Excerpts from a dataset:
────────────────────────────────────────
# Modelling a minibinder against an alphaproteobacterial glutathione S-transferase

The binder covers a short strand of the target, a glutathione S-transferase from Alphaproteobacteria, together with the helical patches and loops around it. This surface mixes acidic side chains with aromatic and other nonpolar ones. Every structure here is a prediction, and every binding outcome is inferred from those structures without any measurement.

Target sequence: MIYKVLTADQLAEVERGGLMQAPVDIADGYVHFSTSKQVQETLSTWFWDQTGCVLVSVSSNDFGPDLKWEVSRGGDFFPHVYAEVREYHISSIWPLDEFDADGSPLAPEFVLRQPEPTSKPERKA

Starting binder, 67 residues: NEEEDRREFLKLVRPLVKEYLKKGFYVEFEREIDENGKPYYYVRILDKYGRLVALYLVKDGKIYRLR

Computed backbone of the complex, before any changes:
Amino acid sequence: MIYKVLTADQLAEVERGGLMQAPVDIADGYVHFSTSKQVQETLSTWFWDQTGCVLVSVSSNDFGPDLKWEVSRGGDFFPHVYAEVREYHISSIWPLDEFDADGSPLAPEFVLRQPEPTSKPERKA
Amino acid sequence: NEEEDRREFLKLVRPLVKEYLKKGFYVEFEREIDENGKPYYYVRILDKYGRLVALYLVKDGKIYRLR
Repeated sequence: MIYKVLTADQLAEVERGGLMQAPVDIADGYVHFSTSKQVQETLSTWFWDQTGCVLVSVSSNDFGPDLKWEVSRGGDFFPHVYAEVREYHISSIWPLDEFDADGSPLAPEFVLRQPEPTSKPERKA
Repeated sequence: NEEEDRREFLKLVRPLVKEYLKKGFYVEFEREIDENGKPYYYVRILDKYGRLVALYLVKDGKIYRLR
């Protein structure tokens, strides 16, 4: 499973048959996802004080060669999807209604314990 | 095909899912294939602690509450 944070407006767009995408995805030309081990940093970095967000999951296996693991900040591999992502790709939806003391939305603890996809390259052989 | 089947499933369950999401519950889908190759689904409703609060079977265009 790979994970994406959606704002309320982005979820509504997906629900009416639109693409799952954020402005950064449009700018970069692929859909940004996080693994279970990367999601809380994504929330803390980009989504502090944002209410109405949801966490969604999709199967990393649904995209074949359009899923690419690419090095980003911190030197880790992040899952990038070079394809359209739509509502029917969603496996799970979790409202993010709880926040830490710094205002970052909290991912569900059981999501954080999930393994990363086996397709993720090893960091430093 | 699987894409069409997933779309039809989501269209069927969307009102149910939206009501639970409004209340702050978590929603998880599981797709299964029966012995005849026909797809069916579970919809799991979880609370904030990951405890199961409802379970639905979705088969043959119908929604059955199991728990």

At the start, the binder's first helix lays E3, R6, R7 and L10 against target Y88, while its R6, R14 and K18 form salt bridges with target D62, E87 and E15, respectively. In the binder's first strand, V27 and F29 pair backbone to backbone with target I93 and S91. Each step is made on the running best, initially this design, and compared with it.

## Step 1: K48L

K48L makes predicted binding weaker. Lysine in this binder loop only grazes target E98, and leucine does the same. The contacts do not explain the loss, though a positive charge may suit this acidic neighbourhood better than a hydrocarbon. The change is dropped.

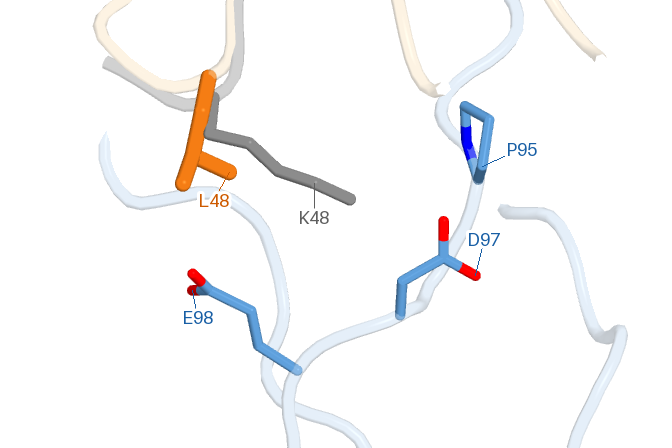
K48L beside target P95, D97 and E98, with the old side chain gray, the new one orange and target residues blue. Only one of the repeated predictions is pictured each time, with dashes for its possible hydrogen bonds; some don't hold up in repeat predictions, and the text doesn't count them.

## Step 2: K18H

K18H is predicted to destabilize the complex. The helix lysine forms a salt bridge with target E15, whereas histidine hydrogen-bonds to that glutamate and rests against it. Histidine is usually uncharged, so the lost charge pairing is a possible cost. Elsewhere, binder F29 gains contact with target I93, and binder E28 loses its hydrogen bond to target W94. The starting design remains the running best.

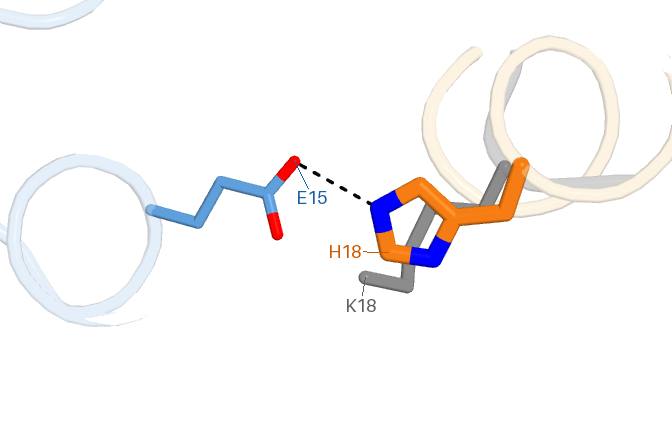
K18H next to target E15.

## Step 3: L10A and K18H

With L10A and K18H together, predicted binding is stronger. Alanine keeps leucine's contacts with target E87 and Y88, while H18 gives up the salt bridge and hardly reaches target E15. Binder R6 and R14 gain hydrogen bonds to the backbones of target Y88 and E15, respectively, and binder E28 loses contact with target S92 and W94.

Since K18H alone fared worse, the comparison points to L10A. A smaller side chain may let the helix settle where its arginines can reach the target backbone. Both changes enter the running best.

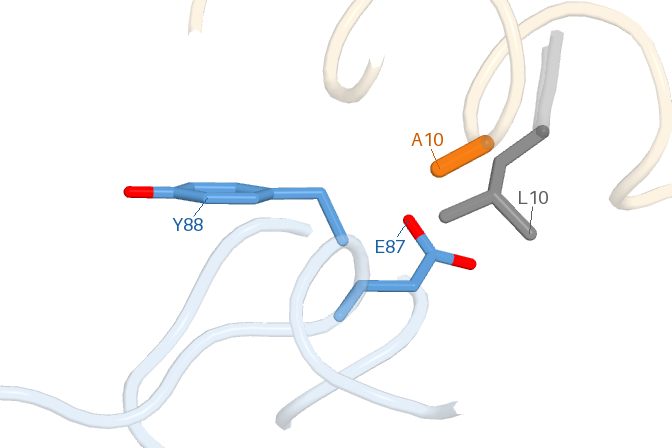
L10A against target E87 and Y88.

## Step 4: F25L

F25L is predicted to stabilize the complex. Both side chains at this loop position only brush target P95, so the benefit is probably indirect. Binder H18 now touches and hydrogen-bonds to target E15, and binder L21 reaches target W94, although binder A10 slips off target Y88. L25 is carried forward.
────────────────────────────────────────
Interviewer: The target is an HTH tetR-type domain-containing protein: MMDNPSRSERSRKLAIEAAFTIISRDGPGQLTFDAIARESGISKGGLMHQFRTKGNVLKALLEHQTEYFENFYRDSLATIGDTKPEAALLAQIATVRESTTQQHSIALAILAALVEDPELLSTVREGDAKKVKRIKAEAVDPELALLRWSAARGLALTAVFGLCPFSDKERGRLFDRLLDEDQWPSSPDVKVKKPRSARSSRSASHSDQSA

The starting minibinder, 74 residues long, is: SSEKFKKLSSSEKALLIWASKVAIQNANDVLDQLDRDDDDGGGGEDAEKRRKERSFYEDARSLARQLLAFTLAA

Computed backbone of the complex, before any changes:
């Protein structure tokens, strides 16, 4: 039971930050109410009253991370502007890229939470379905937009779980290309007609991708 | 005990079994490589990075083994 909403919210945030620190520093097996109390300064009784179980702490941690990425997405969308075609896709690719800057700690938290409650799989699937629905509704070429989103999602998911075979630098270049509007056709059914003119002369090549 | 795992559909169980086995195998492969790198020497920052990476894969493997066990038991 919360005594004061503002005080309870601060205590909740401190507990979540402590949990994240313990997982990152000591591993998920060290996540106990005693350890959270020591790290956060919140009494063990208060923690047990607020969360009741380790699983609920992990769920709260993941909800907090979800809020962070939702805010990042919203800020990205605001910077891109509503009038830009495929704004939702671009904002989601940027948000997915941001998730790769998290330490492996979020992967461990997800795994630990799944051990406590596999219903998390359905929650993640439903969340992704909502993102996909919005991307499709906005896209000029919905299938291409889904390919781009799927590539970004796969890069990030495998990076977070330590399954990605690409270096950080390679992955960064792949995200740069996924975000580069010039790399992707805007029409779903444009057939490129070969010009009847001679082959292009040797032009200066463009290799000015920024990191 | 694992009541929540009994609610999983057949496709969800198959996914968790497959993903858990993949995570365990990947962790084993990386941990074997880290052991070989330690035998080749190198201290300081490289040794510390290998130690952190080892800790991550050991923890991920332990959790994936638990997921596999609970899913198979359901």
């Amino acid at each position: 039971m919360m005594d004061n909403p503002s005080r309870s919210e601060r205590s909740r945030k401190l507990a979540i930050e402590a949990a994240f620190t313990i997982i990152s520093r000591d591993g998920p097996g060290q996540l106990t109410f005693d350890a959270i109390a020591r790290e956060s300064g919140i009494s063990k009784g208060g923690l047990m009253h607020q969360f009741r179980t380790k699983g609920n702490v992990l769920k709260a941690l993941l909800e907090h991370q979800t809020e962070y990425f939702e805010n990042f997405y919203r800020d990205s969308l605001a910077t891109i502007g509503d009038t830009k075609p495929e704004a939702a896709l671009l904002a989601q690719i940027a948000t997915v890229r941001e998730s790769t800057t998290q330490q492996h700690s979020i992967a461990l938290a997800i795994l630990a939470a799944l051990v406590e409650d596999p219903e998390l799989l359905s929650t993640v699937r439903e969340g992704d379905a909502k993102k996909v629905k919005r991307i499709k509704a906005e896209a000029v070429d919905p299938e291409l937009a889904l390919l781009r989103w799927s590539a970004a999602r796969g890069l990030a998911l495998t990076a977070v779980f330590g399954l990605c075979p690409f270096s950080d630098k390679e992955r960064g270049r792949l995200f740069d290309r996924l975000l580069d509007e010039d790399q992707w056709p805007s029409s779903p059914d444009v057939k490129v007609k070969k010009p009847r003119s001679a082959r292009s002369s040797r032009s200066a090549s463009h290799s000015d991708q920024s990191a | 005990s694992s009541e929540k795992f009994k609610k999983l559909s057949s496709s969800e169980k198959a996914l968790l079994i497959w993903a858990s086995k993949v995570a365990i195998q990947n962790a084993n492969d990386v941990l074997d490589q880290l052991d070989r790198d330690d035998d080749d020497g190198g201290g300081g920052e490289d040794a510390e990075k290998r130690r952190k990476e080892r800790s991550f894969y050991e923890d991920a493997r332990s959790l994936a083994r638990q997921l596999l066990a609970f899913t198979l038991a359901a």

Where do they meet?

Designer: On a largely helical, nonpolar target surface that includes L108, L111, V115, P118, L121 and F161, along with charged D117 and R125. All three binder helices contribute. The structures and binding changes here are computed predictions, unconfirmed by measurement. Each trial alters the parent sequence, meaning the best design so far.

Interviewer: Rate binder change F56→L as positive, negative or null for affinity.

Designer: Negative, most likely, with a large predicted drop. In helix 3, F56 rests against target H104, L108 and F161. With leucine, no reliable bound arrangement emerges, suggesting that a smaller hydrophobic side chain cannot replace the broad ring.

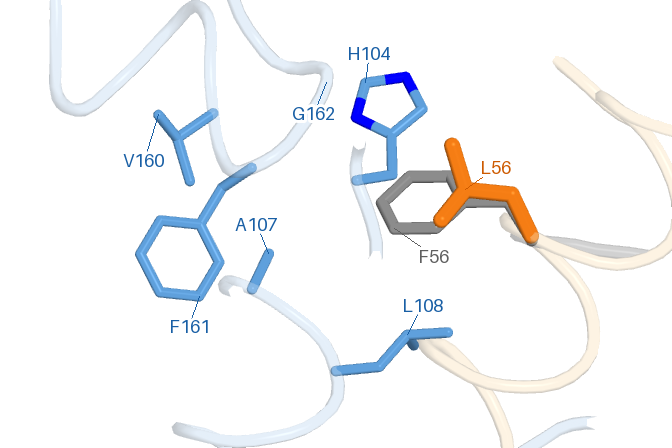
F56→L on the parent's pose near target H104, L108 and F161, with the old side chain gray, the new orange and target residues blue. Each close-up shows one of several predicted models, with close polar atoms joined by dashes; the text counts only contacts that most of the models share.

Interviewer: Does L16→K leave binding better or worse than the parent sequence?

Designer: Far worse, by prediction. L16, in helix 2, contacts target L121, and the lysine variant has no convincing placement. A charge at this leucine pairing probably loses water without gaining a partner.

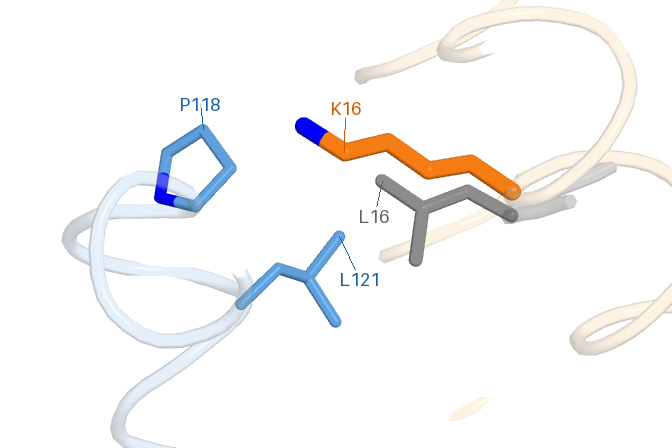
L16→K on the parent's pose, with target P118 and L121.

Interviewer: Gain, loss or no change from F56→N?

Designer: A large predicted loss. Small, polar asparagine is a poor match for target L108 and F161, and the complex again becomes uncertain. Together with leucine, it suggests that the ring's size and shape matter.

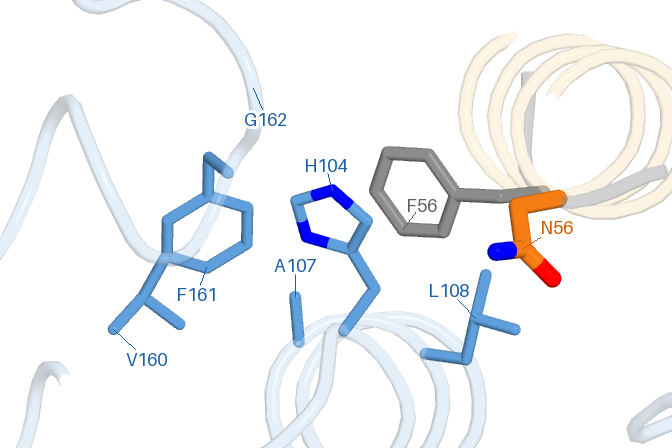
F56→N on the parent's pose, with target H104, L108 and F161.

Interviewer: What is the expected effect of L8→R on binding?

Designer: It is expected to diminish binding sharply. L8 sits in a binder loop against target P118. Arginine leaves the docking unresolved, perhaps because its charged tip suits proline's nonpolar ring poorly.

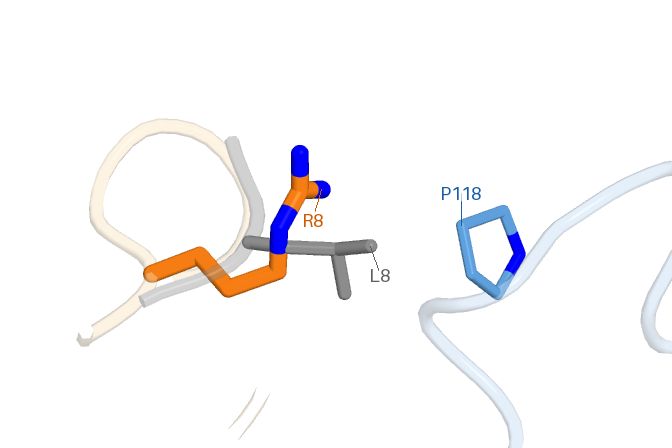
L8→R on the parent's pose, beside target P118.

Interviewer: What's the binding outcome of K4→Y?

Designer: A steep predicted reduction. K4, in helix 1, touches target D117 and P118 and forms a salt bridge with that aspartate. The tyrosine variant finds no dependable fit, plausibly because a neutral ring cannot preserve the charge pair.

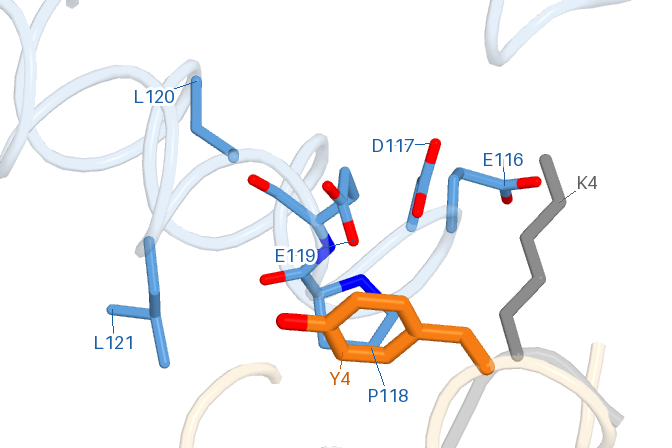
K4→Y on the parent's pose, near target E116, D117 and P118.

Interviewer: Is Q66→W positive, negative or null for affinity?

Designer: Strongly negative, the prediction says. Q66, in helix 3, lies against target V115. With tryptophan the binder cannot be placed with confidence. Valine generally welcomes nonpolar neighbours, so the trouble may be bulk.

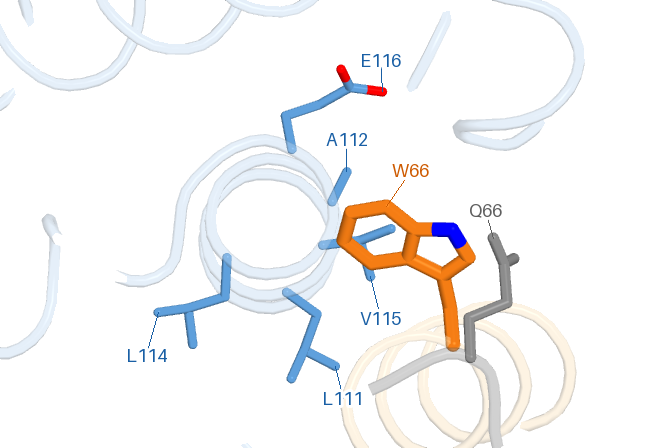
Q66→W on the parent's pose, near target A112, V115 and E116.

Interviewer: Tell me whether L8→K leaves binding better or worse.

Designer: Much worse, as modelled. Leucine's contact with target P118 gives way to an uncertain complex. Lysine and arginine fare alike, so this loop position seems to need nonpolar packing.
────────────────────────────────────────
Problem: Print, word for word, the lines above that run from the line containing "K4→Y on the" to the line containing "Designer: Much worse, as", both included. Keep the pictures out.

Result of the task:
K4→Y on the parent's pose, near target E116, D117 and P118.

Interviewer: Is Q66→W positive, negative or null for affinity?

Designer: Strongly negative, the prediction says. Q66, in helix 3, lies against target V115. With tryptophan the binder cannot be placed with confidence. Valine generally welcomes nonpolar neighbours, so the trouble may be bulk.

Q66→W on the parent's pose, near target A112, V115 and E116.

Interviewer: Tell me whether L8→K leaves binding better or worse.

Designer: Much worse, as modelled. Leucine's contact with target P118 gives way to an uncertain complex. Lysine and arginine fare alike, so this loop position seems to need nonpolar packing.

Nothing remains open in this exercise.